Artful Inspiration! Be inspired!! It is the most valuable of creative skills!

My Inspiration in painting, drawing and poetry

I like to define inspiration as an up-lifting idea that has the potential of inspiring others and produces an end-product that broadcasts hope, creative confidence and happiness.

In working on a series of paintings, I am aware that all have come into being by some seed of inspiration. In all of them, I employ the same skills and techniques and the subject matter is a theme that unites all of them. Lately my paintings have been dealing with my observations of the things in my life that are beautiful and important to me. I’ve done a painting of the plastic quart-size pitcher I use to make the refrigerator tea. Sunlight is shining through the semi-translucent container and pooling around the base, which is half-shrouded in a dishtowel.

I think most people like this painting for what inspired me to paint it: the humility of this dollar store item transformed into a kind of spirituality by the slant of early morning sunlight illuminating is watery contents. The deep green of the dishtowel embracing the base of the pitcher and the counter interlaced with blue shadow-patterns from the windowpane in the background.

I can’t say where my next inspiration will come from. Perhaps it will be the house next door at dusk, a street light glowing in early morning blue haze or sunlight through a living room curtain. I am always on the look out for the thing that inspires me, grab my camera, take a photo to capture the scene and print it out on my computer. I have a large and growing collection of photos which are all candidates for becoming a painting or drawing.


"Charley And The Clouds"

Oil painting

By Lois DeWitt


Looking for artful inspiration? Ask yourself, what inspires me to create?

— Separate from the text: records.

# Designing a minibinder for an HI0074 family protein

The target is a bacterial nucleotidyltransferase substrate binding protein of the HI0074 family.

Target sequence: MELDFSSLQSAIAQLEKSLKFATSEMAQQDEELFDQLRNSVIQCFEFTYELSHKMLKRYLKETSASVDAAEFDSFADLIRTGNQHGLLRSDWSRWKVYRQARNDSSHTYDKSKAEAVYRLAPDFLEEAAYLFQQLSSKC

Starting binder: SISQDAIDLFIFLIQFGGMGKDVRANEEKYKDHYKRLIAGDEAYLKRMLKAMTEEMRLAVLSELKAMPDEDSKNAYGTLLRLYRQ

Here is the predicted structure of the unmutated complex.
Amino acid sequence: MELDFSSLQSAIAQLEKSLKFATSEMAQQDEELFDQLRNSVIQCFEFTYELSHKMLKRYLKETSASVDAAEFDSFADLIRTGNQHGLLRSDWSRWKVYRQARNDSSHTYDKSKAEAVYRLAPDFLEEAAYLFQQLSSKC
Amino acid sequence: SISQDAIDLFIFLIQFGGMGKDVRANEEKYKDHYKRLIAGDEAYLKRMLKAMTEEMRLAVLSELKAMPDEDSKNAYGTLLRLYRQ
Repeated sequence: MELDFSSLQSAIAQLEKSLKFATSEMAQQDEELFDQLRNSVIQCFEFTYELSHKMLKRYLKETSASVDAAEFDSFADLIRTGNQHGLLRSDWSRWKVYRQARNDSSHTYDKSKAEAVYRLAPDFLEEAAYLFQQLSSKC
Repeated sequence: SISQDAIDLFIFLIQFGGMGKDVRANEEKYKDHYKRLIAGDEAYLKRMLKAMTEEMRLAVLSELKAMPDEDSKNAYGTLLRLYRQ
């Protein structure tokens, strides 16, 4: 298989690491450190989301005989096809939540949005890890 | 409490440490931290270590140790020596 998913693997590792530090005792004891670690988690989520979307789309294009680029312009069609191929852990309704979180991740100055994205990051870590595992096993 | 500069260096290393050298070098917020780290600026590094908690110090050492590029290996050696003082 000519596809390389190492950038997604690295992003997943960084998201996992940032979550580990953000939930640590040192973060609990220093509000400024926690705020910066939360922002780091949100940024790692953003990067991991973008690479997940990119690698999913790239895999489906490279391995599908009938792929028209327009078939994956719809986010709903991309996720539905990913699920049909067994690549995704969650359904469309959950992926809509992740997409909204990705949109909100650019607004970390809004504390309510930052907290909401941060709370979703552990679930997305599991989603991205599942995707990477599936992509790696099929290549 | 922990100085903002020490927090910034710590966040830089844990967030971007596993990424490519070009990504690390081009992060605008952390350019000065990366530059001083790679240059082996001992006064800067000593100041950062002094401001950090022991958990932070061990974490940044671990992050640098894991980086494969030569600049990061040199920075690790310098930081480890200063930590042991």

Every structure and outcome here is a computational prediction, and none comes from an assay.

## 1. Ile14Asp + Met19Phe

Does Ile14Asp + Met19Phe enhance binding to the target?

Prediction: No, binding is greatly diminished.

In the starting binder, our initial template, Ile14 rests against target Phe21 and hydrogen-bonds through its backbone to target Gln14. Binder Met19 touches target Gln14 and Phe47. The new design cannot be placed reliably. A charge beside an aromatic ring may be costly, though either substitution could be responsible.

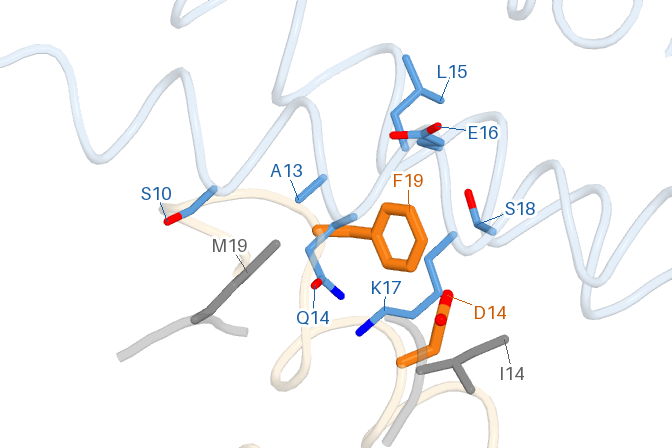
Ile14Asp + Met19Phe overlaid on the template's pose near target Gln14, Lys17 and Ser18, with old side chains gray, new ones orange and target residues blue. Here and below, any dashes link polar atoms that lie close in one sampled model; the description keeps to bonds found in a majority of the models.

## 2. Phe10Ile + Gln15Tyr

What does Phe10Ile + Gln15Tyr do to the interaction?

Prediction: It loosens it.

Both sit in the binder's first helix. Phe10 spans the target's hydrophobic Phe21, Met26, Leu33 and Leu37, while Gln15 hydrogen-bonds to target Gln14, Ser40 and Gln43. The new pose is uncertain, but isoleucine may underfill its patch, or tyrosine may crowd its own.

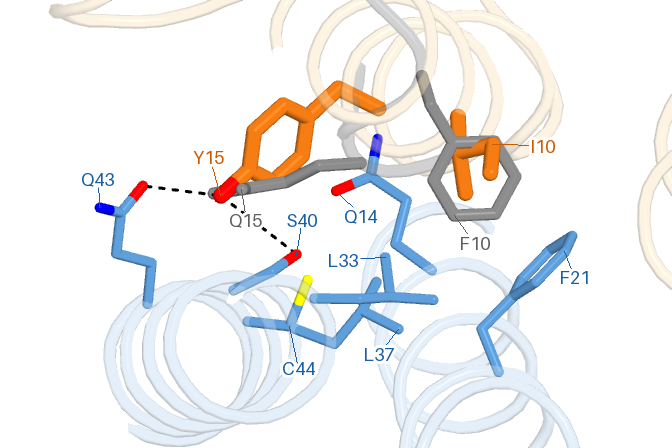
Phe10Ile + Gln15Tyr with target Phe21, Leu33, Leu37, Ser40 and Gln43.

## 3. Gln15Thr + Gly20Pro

Painting inspires me! The colors, the brushes, the canvas! Oil is a fantastic medium to use to depict light, dark and color gradations! The advantage of oils over acrylics, especially for the technique I am using, is that oils don't dry fast and have a nice matte finish when dry. A gradation from green to red, for example, can be done in either oils or acrylics by blending to the colors together to make a seamless transition. The wet-on-wet- gradation in acrylics must be done fairly quickly with acrylics, because they dry fast. It will work well, but once it is set up and dried, the blending is over. There are retardants that can be used to to deter drying time in acrylics and this will help when altering the blending technique to do more blending or change the blending.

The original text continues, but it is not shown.